During Revilla’s Thursday bail hearing on plunder over the pork barrel scam, Anti-Money Laundering Council (AMLC) bank investigator Atty. Leigh Von Santos said his team only conducted an inquiry on the cash deposited on Revilla’s bank accounts.

Santos said they examined the cash allegedly received by Atty. Richard Cambe, Revilla’s legislative officer who is co-accused in the plunder charge, but the inquiry was not supported by bank documents.

Cambe was accused of being the middleman of Napoles to Revilla.

Sen. Bong Revilla. INQUIRER FILE PHOTO

“We examined it but these are not supported by bank records because these are cash received,” Santos said.

When Atty. Michael Ancheta, Cambe’s counsel, asked Santos if he had banking records that Cambe received cash from Napoles, Santos said he had none.

But he said the ledger of principal whistleblower Benhur Luy showed that Cambe received the cash intended for Revilla.

In an interview after the hearing, Revilla said he felt vindicated that the bank investigator admitted that they had no banking records to support that Napoles gave kickbacks to Revilla.

“Wala namang bank transfer from JLN Corp. to my account. Wala talaga transaction from JLN sa account ko… I’m very confident mananalo tayo sa kasong ito,” Revilla said.

(There is no bank transfer from JLN Corp. to my account. There really is no bank transfer in my account.
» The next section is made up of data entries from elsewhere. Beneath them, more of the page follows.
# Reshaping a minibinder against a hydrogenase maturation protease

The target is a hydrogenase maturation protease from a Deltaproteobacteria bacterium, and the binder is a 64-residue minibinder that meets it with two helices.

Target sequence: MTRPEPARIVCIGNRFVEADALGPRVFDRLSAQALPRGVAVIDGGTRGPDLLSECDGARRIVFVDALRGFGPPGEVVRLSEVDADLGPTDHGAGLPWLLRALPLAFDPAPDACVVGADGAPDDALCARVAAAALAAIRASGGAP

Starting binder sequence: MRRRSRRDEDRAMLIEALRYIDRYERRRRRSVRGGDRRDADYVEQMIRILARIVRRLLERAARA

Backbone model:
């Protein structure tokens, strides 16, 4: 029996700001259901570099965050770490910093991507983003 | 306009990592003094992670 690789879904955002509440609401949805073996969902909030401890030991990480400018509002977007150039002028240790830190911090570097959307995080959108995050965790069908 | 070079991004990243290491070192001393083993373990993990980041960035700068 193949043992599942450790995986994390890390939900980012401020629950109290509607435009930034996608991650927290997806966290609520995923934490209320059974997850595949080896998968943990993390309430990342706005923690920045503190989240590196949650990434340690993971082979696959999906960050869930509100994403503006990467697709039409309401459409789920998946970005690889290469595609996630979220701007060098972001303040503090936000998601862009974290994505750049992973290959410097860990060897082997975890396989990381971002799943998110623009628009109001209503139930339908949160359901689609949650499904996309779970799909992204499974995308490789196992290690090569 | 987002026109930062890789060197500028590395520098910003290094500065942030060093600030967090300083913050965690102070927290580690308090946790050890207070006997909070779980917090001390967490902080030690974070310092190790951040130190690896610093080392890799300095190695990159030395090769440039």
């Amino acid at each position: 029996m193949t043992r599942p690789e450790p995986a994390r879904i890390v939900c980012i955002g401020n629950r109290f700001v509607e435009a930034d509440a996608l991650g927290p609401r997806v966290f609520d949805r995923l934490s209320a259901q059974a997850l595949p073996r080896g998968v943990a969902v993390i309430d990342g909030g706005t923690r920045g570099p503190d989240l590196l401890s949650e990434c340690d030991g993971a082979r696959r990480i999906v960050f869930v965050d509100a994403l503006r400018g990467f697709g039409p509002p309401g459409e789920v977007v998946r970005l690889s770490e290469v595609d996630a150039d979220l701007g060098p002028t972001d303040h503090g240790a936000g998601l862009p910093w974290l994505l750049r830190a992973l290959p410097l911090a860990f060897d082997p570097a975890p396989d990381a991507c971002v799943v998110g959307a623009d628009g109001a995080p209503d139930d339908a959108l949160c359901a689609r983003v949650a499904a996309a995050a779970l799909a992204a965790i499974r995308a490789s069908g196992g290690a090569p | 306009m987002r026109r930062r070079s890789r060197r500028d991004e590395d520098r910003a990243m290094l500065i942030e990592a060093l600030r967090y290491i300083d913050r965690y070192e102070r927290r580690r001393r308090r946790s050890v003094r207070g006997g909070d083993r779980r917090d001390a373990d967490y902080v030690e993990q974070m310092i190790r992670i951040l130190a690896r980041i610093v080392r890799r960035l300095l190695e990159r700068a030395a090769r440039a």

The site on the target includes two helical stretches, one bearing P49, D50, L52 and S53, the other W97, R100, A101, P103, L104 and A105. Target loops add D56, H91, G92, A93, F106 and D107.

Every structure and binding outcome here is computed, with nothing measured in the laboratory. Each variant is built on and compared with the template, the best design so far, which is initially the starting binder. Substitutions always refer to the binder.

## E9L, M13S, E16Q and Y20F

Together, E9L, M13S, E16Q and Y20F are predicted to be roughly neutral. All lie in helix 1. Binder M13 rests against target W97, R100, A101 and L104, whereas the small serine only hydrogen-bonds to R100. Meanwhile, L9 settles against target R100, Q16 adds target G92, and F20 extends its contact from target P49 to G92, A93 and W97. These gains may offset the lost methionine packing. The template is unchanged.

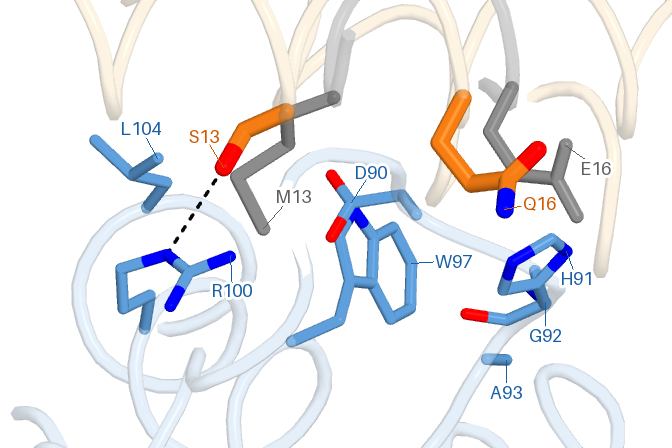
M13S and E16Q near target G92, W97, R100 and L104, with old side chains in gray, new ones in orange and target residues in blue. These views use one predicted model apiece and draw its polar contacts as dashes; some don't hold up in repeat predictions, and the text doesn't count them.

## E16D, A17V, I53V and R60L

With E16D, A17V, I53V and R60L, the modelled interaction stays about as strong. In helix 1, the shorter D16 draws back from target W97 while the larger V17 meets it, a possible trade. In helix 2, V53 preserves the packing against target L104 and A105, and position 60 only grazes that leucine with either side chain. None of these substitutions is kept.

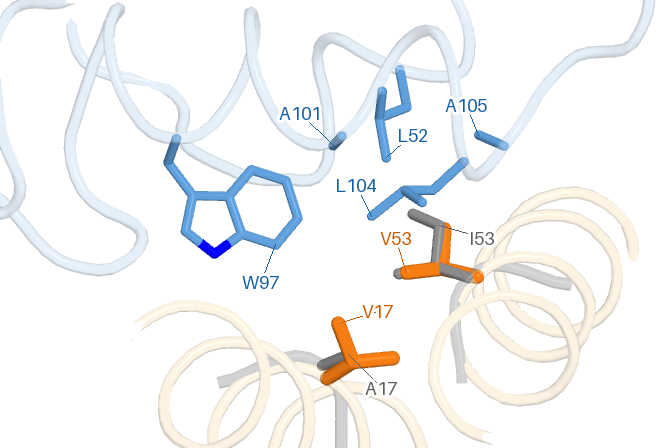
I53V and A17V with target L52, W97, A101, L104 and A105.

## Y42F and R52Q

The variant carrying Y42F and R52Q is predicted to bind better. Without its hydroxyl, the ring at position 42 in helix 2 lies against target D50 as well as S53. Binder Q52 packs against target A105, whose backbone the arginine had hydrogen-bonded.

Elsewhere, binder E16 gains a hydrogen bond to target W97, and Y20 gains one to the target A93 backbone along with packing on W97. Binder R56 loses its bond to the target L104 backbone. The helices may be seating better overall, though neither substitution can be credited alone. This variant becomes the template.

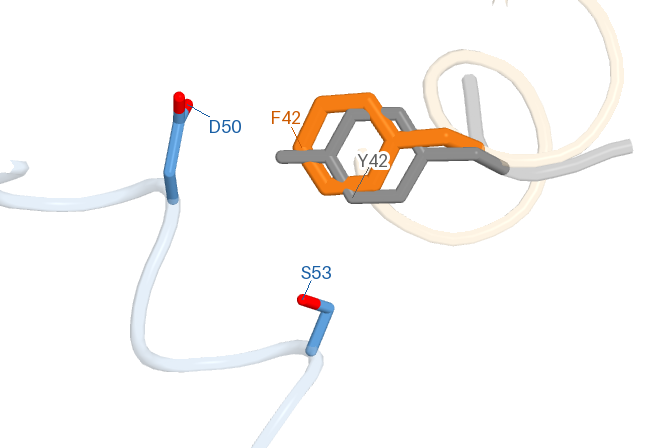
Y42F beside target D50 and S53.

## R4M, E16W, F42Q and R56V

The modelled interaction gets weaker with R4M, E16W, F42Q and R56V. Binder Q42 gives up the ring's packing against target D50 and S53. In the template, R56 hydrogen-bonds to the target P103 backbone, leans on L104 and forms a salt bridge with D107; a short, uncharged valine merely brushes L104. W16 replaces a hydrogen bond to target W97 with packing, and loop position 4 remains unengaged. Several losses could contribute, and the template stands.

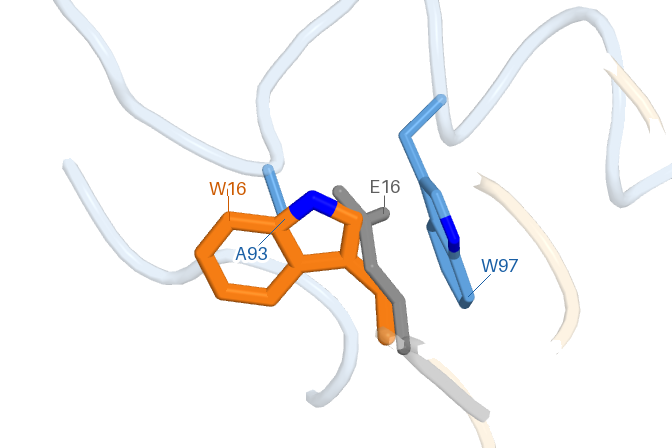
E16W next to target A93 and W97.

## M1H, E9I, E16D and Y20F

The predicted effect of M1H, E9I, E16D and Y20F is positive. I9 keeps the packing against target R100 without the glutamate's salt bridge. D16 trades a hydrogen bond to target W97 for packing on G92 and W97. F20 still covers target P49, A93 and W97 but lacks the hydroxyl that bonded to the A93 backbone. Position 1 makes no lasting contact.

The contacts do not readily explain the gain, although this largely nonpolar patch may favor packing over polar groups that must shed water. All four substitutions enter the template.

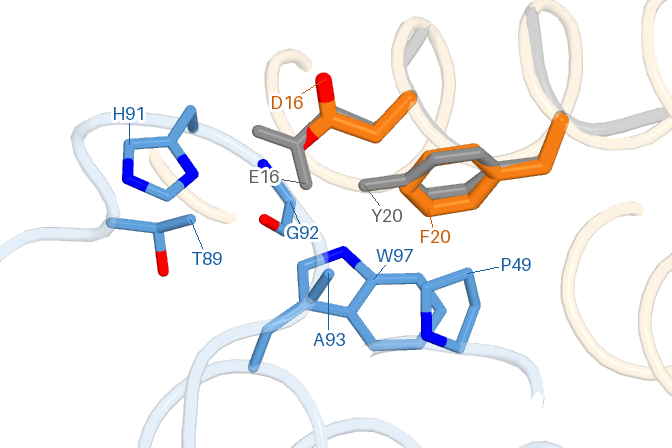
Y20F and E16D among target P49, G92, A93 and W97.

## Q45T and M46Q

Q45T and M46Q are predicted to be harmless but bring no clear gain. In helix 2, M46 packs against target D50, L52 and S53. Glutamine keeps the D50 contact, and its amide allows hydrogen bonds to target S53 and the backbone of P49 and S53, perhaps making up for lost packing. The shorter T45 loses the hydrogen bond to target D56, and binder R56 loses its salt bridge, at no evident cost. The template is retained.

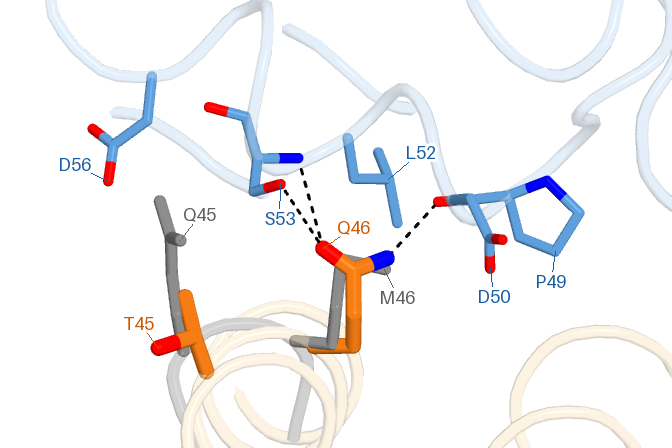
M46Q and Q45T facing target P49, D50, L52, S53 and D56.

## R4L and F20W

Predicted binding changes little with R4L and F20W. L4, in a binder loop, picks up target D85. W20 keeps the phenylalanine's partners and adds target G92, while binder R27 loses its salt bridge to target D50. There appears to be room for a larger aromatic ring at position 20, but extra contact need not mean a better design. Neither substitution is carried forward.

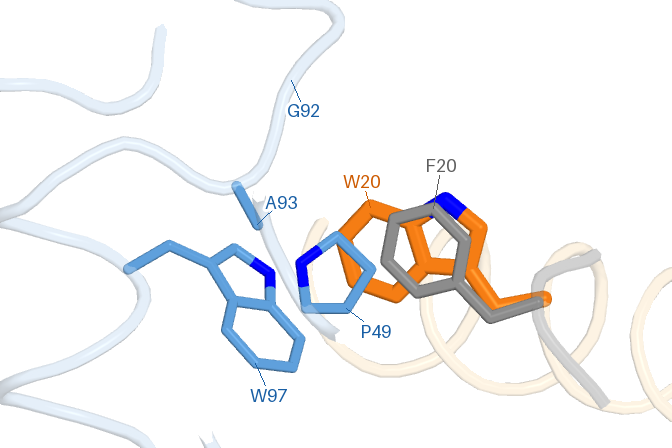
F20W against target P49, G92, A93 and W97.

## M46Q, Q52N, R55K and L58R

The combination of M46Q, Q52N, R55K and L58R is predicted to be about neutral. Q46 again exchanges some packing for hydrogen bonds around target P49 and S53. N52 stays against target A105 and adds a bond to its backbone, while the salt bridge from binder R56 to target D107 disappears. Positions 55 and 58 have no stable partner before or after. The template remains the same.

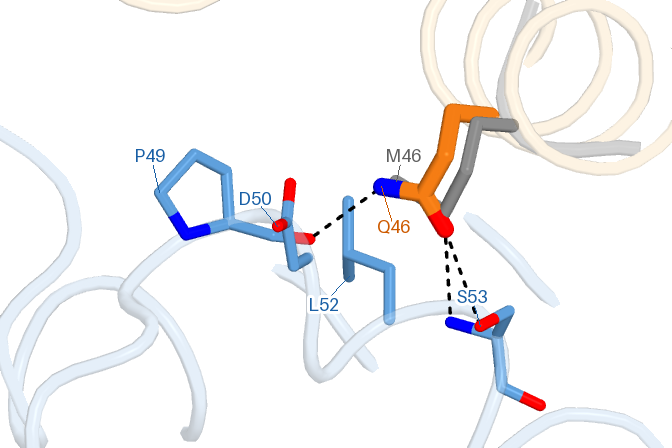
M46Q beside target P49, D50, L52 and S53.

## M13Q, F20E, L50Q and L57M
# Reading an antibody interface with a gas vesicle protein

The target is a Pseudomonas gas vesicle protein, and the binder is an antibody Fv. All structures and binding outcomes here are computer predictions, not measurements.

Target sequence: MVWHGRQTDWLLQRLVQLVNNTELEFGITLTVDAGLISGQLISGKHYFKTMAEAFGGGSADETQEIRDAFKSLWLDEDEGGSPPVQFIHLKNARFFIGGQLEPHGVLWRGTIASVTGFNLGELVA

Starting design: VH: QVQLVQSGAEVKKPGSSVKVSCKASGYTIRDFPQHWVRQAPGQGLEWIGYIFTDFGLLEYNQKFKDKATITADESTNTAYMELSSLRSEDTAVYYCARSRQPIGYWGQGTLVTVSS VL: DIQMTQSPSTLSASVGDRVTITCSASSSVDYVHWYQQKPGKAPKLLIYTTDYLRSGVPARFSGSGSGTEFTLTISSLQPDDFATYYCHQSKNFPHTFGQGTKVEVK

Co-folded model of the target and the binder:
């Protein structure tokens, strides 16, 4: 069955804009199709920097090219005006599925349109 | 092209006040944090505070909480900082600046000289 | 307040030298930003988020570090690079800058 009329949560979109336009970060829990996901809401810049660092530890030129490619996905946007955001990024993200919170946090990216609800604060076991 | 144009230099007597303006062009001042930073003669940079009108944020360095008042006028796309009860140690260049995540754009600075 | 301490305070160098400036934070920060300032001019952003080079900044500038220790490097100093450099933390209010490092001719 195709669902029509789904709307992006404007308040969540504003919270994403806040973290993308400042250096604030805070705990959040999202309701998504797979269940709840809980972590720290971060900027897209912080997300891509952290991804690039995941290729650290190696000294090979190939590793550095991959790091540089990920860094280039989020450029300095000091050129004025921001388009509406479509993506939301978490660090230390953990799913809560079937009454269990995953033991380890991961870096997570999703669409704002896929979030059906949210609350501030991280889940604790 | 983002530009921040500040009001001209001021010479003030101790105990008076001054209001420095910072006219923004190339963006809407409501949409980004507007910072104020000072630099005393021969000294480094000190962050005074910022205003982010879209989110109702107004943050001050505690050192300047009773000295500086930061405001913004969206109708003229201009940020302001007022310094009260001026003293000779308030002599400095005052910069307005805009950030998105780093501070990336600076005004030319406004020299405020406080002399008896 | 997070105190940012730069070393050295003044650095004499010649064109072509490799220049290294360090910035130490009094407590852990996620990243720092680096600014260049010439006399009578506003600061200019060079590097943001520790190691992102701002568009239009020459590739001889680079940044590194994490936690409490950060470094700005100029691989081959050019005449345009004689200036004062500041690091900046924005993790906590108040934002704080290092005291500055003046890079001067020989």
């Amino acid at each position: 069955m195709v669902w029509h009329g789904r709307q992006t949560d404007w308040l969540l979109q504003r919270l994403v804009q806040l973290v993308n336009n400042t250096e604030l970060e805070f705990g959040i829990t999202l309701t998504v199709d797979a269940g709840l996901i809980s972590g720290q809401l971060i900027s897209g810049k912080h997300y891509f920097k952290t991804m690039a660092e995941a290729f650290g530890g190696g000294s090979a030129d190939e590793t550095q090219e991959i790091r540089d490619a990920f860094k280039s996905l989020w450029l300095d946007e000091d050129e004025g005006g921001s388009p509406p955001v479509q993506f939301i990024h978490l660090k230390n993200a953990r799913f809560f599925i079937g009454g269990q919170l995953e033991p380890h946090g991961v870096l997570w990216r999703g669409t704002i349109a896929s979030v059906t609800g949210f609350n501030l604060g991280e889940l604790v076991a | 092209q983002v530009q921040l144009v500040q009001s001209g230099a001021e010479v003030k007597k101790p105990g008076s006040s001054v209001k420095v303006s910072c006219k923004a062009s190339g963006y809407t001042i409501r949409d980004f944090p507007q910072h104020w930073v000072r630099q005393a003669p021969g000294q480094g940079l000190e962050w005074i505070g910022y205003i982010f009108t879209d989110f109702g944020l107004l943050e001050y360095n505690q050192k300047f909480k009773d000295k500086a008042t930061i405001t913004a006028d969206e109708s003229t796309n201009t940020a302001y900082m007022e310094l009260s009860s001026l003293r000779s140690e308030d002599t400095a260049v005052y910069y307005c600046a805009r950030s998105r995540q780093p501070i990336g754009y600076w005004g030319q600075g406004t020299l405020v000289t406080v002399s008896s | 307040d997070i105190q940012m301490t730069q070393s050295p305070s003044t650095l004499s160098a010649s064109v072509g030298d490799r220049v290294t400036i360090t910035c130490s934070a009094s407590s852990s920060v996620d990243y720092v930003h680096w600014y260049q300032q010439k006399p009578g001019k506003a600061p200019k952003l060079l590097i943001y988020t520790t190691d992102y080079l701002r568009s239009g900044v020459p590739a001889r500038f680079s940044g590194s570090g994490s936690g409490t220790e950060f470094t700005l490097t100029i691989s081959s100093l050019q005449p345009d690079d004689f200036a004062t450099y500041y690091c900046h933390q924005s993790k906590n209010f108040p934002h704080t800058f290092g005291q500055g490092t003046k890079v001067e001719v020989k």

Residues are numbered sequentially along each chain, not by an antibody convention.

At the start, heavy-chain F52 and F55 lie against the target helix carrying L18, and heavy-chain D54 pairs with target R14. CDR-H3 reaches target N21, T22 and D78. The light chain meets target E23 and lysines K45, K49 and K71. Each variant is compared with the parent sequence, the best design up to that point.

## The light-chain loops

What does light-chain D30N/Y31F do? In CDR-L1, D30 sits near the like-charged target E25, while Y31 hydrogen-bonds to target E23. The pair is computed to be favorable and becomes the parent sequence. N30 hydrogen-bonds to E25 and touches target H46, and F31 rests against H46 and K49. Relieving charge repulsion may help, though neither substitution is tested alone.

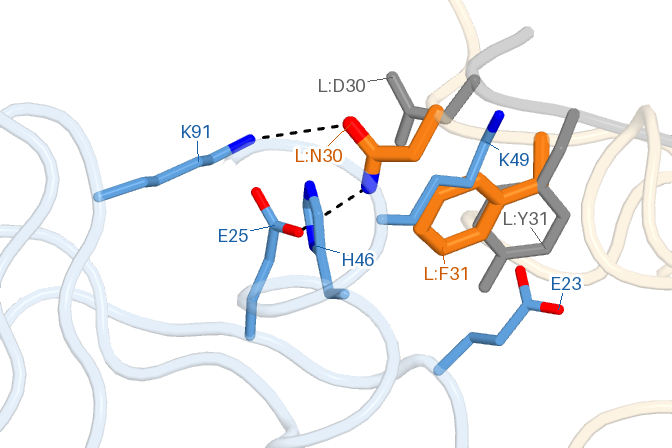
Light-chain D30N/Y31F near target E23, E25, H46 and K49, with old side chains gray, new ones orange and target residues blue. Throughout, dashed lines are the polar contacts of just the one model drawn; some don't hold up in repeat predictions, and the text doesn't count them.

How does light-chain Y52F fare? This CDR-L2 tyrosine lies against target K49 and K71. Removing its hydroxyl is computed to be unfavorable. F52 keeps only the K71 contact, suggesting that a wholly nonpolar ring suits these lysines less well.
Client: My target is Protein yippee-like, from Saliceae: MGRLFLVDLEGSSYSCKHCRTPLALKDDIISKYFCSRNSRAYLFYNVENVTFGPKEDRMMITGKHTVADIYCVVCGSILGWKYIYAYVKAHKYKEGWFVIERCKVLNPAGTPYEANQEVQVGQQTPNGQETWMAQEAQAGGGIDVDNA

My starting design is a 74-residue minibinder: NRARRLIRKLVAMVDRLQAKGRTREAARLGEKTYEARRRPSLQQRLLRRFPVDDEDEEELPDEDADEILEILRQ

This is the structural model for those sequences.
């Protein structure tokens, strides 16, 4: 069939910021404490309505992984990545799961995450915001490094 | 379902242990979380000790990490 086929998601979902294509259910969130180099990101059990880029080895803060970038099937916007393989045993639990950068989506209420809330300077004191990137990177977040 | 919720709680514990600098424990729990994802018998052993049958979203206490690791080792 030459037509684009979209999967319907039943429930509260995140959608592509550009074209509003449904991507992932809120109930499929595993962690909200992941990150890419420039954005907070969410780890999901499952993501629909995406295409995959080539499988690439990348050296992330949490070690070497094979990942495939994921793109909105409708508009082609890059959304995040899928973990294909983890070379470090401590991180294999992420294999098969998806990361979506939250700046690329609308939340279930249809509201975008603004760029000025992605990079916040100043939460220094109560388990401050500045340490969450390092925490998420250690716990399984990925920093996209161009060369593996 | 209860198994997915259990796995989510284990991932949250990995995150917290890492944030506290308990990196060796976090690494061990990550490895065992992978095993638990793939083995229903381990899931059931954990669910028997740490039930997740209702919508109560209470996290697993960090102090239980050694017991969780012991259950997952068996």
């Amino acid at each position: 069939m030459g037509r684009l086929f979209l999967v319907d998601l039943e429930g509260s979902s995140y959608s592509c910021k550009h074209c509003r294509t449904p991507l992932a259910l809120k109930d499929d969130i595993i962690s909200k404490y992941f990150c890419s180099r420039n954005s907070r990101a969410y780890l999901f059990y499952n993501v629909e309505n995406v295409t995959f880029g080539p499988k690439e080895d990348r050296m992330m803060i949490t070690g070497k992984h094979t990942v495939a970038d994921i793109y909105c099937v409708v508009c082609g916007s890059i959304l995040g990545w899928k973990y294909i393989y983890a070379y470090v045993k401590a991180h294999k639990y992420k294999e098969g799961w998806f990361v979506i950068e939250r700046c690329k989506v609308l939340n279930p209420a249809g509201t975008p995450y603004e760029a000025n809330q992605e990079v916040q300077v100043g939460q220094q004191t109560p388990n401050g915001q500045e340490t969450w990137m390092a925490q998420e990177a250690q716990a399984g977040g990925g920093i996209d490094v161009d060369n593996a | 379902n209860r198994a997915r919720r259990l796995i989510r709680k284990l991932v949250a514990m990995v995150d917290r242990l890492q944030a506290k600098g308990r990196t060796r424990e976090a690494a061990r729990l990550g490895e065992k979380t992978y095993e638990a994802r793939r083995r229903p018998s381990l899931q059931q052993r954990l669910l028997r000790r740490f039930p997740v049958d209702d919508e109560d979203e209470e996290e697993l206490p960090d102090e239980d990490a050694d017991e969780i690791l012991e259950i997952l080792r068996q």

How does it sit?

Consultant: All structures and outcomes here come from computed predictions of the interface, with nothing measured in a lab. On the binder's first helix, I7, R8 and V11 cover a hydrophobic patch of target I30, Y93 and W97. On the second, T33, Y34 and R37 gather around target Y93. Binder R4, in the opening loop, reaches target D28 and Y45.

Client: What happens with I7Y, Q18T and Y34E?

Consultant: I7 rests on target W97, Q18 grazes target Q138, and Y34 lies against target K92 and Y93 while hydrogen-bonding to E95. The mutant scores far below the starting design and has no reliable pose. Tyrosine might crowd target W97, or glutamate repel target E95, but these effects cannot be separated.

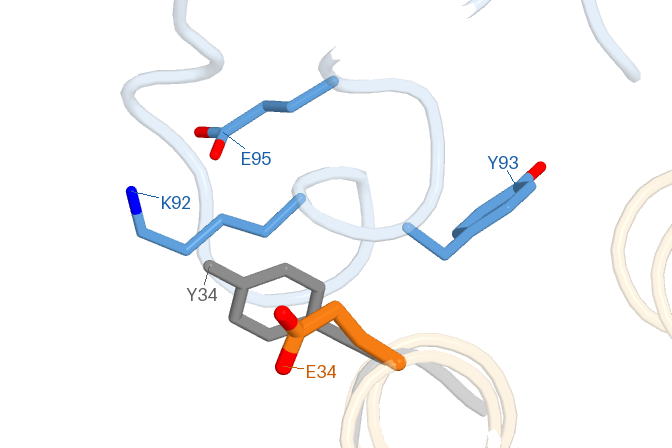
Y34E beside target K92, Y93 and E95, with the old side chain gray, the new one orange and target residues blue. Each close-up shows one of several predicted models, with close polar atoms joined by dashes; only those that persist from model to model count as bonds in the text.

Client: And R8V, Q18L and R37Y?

I am confident I will win this case.)

Santos had testified to the court that Revilla deposited P87.6 million in his and immediate family members’ bank accounts from April 6, 2006 to April 28, 2010.

This was the same period Luy alleged that Revilla, through his aide Cambe, received kickbacks from his projects funded by his Priority Development Assistance Fund (PDAF), also known as pork barrel.

The AMLC also said Revilla closed these bank accounts at the height of the scandal.

Though Santos said he had no evidence that Napoles transferred funds to Revilla’s bank accounts, he had told the court that Napoles signed the receipts when her employees withdrew from Napoles-linked foundations millions of pesos believed to have ended up in Revilla’s bank accounts.

Santos also said they had bank records to show that Napoles transferred funds from her corporation to these nongovernment organizations used as dummy fronts for the ghost projects.

The AMLC also found suspicious that Revilla received millions of unexplained wealth at the same time he was alleged to have received kickbacks from Napoles according to Luy’s ledger.

AMLC also said Nature Concepts Development and Realty Corp. controlled by Revilla’s wife Cavite Representative Lani Mercado-Revilla received substantial amounts worth P27.745 million, the bulk of which were deposited close to the dates Cambe allegedly received Revilla’s kickbacks from Luy.

Revilla and his wife also transferred to the company at least P16 million, Santos said.

The AMLC also noted that Mercado-Revilla’s company received the money despite having no operations and having insubstantial capital, Santos said.

Revilla is detained at the Philippine National Police Custodial Center as he faces plunder for his alleged involvement in the pork barrel scam, the purported scheme of using public funds to ghost projects for kickbacks.